*** DATASET RECORDS ***

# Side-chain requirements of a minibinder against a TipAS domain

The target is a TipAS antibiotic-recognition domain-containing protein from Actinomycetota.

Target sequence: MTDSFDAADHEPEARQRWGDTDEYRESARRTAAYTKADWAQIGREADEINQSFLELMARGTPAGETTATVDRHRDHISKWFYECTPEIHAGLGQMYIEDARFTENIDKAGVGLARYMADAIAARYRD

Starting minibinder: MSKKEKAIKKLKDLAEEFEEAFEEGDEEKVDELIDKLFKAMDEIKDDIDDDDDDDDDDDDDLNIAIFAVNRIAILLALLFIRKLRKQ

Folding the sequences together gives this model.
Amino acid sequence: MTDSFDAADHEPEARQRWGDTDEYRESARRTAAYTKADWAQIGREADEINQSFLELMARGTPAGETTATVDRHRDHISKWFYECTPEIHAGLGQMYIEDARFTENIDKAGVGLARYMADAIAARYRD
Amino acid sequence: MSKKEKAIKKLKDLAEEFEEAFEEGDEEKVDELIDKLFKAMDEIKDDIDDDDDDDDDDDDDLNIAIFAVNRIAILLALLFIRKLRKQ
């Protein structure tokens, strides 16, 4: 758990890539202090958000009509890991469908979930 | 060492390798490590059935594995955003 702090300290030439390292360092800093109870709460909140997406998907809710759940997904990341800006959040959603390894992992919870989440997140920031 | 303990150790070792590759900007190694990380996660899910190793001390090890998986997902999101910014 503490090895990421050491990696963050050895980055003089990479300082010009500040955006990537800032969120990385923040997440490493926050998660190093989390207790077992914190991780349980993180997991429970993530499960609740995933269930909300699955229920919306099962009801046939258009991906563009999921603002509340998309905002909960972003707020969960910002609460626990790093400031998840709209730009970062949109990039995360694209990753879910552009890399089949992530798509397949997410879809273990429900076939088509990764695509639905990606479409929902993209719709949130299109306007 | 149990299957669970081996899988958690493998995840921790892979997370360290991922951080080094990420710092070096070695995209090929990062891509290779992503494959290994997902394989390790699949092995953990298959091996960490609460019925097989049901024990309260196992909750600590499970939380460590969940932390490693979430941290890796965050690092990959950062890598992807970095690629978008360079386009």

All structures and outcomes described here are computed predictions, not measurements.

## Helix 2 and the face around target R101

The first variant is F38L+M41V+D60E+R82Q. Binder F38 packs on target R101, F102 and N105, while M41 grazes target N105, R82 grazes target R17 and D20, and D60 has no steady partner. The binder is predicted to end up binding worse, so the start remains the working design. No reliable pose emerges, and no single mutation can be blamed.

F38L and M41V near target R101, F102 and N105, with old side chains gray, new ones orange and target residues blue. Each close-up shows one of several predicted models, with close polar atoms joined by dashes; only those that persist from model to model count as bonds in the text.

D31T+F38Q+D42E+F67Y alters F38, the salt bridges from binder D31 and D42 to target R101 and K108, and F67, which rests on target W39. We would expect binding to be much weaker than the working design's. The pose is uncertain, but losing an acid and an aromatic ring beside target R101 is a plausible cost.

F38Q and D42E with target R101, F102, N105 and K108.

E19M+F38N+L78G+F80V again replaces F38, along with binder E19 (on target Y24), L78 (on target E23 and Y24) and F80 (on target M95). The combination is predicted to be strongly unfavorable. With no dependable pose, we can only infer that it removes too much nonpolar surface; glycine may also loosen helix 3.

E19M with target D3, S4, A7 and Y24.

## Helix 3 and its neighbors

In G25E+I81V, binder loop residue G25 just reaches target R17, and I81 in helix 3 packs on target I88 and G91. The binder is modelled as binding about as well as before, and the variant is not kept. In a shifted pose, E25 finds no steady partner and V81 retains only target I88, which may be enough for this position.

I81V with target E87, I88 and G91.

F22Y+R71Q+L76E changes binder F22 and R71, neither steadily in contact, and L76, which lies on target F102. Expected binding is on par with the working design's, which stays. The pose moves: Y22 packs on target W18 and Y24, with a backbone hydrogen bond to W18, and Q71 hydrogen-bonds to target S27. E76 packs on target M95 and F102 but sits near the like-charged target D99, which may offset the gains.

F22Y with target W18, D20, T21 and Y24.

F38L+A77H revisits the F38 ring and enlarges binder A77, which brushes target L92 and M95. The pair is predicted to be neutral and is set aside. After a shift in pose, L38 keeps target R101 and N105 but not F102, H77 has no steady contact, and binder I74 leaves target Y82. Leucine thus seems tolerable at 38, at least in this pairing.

*** End of DATASET RECORDS ***
*** DATASET RECORDS ***

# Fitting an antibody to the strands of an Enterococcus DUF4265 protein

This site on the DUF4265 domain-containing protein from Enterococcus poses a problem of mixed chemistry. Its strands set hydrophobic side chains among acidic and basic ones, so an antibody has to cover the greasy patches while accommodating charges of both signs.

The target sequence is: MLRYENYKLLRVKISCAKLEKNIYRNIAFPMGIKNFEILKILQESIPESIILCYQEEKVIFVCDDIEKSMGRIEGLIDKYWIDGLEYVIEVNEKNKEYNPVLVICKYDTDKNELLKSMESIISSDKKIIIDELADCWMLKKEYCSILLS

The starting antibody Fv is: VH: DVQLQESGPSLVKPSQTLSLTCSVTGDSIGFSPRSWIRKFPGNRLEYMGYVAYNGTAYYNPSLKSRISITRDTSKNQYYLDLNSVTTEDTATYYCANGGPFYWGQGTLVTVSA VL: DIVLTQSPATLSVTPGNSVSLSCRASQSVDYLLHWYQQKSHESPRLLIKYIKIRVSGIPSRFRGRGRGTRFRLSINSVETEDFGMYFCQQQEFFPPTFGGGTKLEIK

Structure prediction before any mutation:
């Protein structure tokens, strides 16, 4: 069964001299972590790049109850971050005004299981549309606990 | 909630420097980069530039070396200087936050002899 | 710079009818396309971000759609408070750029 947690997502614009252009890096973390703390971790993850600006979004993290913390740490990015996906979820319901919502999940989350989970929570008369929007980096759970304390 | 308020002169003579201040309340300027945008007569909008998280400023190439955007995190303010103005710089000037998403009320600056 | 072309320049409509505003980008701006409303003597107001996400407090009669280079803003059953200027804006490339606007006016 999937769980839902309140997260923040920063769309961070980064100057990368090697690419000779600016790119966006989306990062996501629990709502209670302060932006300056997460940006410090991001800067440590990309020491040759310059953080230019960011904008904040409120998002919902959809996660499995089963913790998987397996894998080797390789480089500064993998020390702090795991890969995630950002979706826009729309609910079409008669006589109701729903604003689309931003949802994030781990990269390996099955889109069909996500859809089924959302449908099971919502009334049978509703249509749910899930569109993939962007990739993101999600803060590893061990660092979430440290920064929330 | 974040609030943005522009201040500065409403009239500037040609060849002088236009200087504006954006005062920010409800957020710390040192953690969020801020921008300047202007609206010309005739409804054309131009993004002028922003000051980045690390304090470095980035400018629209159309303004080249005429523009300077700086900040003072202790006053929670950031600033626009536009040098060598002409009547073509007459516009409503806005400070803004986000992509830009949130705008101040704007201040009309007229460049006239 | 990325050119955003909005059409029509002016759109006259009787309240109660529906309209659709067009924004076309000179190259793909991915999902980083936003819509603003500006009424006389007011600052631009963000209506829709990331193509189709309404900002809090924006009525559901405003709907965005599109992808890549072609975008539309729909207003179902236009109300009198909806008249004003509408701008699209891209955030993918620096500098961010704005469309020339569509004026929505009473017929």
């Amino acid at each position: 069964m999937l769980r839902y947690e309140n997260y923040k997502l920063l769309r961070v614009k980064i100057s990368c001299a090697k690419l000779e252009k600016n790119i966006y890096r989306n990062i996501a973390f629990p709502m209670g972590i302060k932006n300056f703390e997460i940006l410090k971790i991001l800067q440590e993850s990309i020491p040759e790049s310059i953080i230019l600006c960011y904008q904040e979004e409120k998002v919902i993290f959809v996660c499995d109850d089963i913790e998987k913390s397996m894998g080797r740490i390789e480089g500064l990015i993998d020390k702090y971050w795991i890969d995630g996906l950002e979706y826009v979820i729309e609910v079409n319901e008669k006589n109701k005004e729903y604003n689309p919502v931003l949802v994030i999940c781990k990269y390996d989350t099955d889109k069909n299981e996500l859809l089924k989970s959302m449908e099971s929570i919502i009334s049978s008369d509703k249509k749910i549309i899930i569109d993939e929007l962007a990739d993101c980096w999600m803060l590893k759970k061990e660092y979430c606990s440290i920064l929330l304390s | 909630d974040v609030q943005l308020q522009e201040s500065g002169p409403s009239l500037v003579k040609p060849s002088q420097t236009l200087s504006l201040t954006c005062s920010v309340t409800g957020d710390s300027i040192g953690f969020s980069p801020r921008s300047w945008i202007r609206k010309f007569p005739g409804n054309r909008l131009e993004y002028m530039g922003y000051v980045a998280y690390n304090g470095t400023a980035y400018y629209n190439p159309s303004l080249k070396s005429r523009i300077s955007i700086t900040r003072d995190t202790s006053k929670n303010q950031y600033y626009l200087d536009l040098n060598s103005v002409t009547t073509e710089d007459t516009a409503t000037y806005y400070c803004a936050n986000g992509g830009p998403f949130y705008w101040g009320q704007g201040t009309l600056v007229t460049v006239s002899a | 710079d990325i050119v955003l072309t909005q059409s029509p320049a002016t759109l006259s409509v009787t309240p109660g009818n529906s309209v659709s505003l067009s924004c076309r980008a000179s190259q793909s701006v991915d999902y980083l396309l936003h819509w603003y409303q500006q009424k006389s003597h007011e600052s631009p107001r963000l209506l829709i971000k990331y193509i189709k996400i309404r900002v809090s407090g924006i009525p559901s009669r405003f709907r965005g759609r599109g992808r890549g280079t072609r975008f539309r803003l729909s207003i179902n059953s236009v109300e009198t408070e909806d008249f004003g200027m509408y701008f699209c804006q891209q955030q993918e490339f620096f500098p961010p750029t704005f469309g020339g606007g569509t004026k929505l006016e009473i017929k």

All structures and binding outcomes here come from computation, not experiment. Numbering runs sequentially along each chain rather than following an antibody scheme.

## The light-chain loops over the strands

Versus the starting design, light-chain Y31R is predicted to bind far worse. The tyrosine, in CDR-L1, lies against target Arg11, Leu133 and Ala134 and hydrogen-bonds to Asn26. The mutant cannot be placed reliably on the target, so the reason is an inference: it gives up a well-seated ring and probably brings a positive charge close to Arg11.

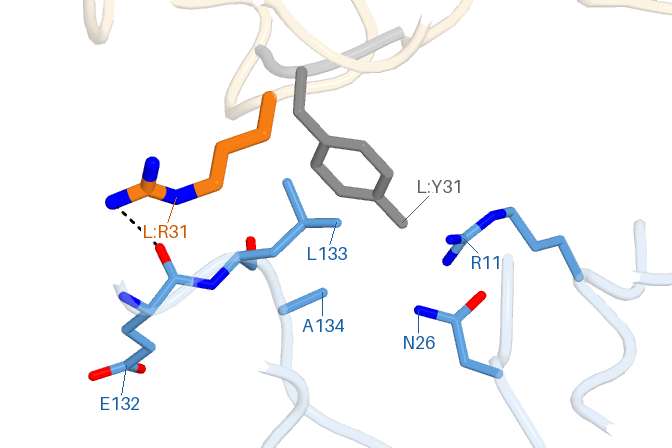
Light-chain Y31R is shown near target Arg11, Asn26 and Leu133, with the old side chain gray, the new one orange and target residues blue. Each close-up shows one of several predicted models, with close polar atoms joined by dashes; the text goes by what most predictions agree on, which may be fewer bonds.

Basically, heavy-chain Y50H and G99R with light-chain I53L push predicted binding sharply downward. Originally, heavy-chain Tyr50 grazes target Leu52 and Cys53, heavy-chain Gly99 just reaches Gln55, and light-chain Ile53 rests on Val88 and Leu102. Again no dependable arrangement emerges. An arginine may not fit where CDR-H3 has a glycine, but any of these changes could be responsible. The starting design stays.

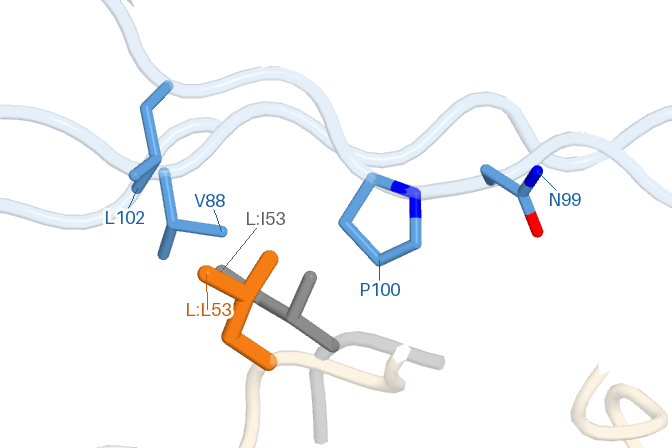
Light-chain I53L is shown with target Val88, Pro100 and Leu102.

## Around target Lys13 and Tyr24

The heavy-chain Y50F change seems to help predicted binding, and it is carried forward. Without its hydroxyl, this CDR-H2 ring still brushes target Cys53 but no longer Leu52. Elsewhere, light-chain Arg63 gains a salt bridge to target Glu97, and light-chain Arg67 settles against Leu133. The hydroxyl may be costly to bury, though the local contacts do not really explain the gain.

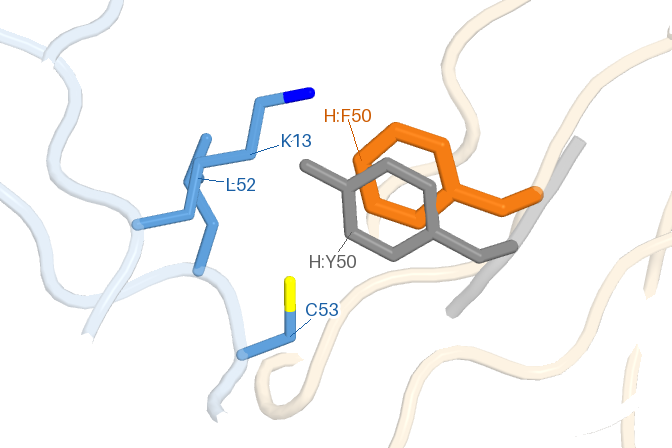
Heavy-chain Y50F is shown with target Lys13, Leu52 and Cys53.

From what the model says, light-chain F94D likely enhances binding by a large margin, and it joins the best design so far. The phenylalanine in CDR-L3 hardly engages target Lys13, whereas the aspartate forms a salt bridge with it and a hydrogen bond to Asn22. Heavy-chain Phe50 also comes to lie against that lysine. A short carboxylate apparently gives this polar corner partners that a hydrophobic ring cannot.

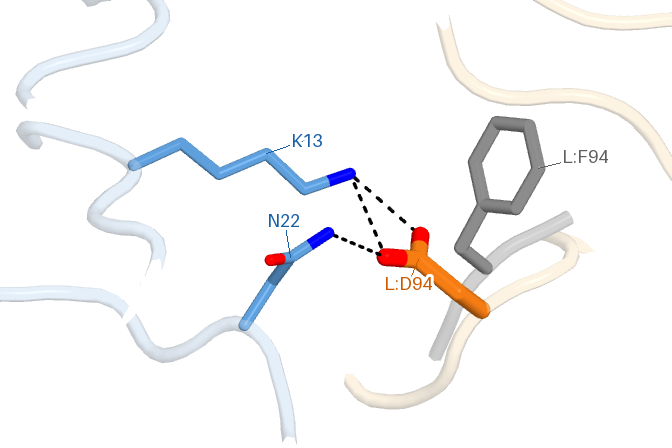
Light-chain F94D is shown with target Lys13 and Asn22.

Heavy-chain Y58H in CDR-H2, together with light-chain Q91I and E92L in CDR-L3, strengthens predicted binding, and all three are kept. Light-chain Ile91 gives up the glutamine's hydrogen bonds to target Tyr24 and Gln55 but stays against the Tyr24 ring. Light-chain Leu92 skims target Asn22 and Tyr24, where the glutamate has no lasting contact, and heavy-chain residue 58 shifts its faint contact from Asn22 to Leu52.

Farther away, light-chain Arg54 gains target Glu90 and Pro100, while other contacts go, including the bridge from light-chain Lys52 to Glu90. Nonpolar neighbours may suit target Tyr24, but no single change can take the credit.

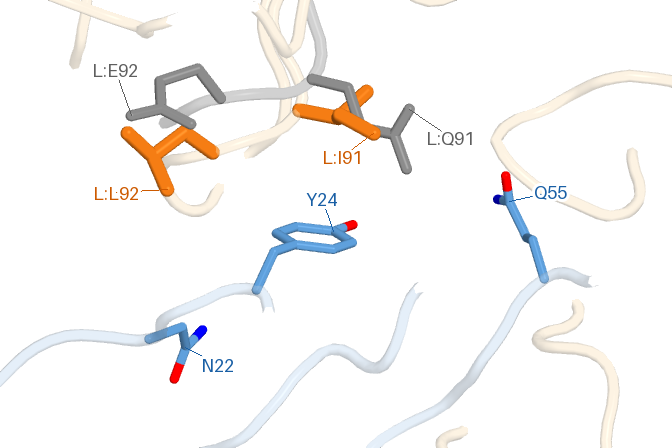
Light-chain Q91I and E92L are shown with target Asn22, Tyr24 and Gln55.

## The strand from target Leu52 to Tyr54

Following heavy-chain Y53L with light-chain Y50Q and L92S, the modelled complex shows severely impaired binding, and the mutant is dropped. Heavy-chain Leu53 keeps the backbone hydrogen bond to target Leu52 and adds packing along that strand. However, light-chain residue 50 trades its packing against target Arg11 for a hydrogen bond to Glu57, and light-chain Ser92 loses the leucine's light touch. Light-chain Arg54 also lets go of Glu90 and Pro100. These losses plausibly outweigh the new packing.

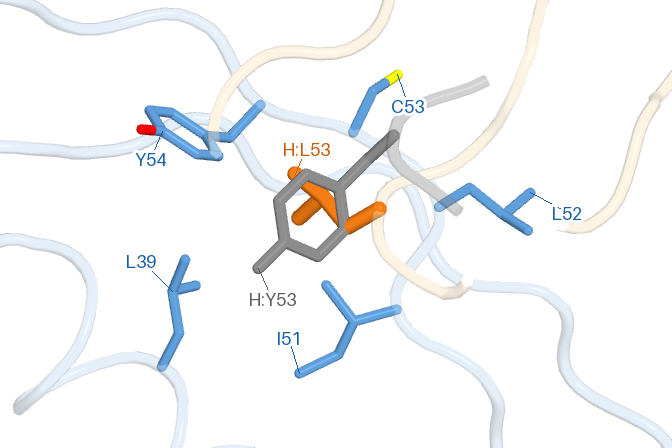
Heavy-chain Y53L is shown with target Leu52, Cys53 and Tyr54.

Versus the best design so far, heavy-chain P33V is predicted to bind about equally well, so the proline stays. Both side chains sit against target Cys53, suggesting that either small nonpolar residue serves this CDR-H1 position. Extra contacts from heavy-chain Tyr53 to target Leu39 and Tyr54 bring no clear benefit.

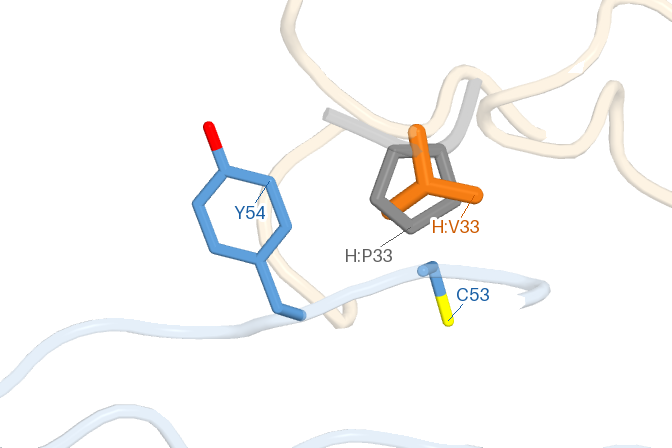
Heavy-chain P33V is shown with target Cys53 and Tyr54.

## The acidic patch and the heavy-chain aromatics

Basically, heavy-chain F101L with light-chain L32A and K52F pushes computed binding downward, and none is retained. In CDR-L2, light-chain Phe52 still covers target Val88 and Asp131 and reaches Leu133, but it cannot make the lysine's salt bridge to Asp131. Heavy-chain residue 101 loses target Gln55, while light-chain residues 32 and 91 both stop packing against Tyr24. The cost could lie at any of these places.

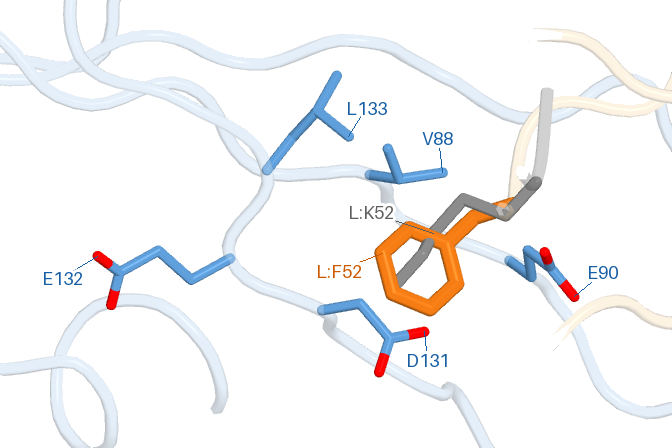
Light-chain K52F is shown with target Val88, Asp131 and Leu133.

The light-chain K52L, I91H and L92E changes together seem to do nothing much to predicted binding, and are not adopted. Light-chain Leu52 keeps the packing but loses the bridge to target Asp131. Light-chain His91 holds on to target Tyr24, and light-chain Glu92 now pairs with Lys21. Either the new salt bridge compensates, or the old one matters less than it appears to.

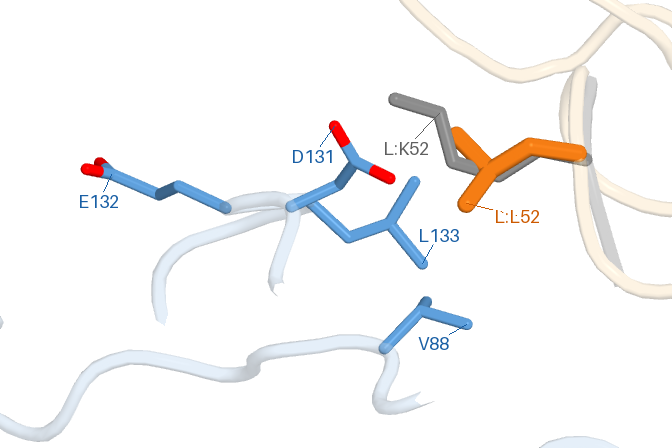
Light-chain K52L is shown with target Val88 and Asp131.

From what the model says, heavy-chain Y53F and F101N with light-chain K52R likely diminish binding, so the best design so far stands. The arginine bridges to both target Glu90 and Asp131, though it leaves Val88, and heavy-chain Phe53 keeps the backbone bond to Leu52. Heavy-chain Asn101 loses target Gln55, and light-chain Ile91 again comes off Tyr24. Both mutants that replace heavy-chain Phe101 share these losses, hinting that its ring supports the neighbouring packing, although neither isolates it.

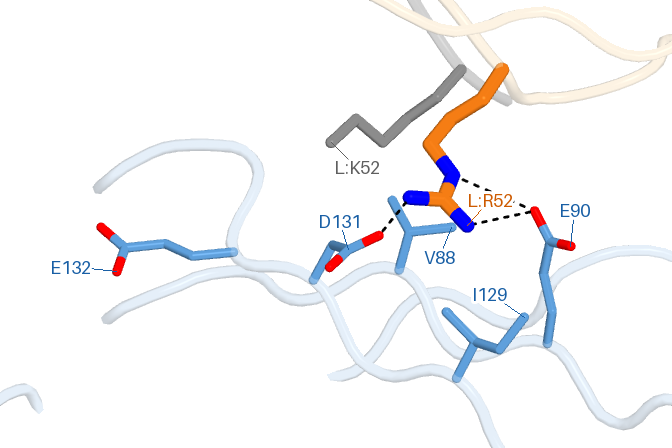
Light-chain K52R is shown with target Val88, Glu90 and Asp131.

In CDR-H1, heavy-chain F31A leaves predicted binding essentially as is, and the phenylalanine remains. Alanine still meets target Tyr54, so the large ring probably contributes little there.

*** End of DATASET RECORDS ***

> **GOAL OF THE EXERCISE**
Using the data above, tally the lines that contain the string "modelled" and state only the result.

> **ANSWER TO THIS TASK**
2